Возле Тилара остановились несколько юных охотников. Лица их были в грязи, но губы – чисты от темной Милости.
– Надо уходить, – сказал тот, что стоял ближе прочих. Видимо, предводитель. Он показал на перила, за которыми болтались наготове привязанные к ветвям лианы. – Пошли, пока они не опомнились.
Тилар махнул рукой, подзывая своих спутников. Богиня все кричала:
– Камень… он не из Мириллии!
Его потянули за локоть. Он двинулся за мальчиками, напряженно вслушиваясь в голос Охотницы, который делался все глуше.
– Он из нашего королевства… часть нашей расколотой земли!..
Тилар замедлил шаг, надеясь услышать еще что‑нибудь, но за другой локоть его схватил Креван, который нес на плече тело Бранта.

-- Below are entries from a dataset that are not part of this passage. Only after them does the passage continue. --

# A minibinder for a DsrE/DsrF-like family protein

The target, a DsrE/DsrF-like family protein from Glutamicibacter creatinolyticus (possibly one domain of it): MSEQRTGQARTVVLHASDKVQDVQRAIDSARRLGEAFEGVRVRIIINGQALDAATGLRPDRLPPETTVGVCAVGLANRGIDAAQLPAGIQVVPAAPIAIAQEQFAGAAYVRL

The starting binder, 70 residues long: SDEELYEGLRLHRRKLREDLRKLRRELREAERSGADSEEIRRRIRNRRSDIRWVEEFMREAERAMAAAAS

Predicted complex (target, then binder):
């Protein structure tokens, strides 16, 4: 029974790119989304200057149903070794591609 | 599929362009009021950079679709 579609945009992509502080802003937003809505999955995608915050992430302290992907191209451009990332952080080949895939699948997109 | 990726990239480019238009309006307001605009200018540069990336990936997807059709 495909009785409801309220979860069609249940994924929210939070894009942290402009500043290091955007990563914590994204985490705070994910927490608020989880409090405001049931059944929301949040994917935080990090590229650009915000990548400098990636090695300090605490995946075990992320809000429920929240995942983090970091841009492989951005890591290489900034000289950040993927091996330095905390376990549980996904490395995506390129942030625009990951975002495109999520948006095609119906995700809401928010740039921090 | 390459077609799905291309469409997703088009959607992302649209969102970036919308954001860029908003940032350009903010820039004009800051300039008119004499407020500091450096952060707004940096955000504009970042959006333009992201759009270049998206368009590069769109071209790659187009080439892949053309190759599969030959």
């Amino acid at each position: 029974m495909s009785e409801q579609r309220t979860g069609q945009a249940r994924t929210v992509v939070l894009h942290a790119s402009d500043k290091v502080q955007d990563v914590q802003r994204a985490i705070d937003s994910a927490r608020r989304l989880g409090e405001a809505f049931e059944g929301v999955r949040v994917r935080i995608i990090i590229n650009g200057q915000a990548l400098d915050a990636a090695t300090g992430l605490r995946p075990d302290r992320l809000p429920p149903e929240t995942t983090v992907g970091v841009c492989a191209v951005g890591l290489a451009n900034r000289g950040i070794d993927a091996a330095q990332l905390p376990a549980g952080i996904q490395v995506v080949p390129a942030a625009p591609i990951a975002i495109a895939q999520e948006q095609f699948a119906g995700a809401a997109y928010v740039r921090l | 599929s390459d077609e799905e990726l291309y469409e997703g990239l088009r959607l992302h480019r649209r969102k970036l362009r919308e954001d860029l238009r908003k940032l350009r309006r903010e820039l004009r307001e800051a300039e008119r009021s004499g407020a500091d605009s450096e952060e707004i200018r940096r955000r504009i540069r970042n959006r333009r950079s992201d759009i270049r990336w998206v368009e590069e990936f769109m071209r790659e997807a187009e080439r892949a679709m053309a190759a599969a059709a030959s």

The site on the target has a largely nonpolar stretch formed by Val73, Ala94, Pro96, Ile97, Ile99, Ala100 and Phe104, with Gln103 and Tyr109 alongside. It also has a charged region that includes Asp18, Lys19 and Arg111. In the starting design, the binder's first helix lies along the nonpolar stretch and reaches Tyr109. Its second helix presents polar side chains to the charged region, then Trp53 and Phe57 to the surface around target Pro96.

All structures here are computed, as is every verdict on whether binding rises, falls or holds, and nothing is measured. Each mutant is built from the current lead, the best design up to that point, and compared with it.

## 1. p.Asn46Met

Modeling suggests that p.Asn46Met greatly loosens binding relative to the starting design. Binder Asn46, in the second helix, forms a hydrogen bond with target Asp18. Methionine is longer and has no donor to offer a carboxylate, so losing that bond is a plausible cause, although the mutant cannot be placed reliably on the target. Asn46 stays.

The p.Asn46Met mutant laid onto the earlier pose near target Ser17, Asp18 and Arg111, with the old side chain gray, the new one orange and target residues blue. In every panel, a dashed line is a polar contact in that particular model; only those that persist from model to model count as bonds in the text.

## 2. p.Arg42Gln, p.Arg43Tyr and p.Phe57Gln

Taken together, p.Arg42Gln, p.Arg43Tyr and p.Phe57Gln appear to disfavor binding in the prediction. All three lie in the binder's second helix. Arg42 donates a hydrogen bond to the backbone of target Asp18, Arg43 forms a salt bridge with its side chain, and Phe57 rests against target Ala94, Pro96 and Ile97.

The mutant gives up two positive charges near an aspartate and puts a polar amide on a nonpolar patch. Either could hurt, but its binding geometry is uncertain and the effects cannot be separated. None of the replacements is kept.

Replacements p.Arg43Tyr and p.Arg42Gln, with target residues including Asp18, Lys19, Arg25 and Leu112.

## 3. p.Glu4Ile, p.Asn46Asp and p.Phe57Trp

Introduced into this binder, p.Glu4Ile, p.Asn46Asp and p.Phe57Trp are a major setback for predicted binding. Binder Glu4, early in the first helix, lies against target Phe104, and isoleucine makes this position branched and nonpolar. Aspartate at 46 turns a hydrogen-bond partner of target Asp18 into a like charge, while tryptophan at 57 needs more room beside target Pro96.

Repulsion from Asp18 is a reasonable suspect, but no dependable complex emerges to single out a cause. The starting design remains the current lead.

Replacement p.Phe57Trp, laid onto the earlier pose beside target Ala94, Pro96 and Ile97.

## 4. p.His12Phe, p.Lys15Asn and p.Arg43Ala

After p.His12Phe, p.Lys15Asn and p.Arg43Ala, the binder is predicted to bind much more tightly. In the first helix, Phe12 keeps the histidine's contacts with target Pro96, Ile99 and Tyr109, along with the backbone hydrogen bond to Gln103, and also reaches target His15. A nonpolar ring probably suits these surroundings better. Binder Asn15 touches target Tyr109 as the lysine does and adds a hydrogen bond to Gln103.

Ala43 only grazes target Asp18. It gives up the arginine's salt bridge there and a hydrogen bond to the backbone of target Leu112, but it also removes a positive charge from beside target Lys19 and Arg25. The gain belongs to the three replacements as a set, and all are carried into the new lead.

– Быстрее, – сказал атаман, долговязый, с тощими руками и ногами, с глазами, казавшимися на его худом лице огромными. – Надо лететь со всех ног, пока для Бранта еще есть надежда!
Тилар повернулся к мальчику.
– Надежда? – Смысл этого слова дошел до него не сразу. – Откуда ты знаешь, кто он?..
– Скорее!
Мальчик, хмурясь, направился к перилам.
Тилар оглянулся напоследок на вход в кастильон. Сейчас оттуда доносились только невнятные яростные крики. Но в ушах по‑прежнему звучали последние слова Охотницы.
«Часть нашей расколотой земли».
Он представил себе камень. Взглянул на безжизненное тело Бранта.
Что бы это значило?
Тилар, прихрамывая, поспешил за предводителем юных охотников. Заметил, что тот тоже хромает, но это не сказывается на его скорости и проворстве. Догнать его удалось уже у самых перил.
Он схватил мальчика за плечо.
– Кто ты?
– Старый друг Бранта. – Он сунул в руки Тилару петлю из лианы. – Меня зовут Харп.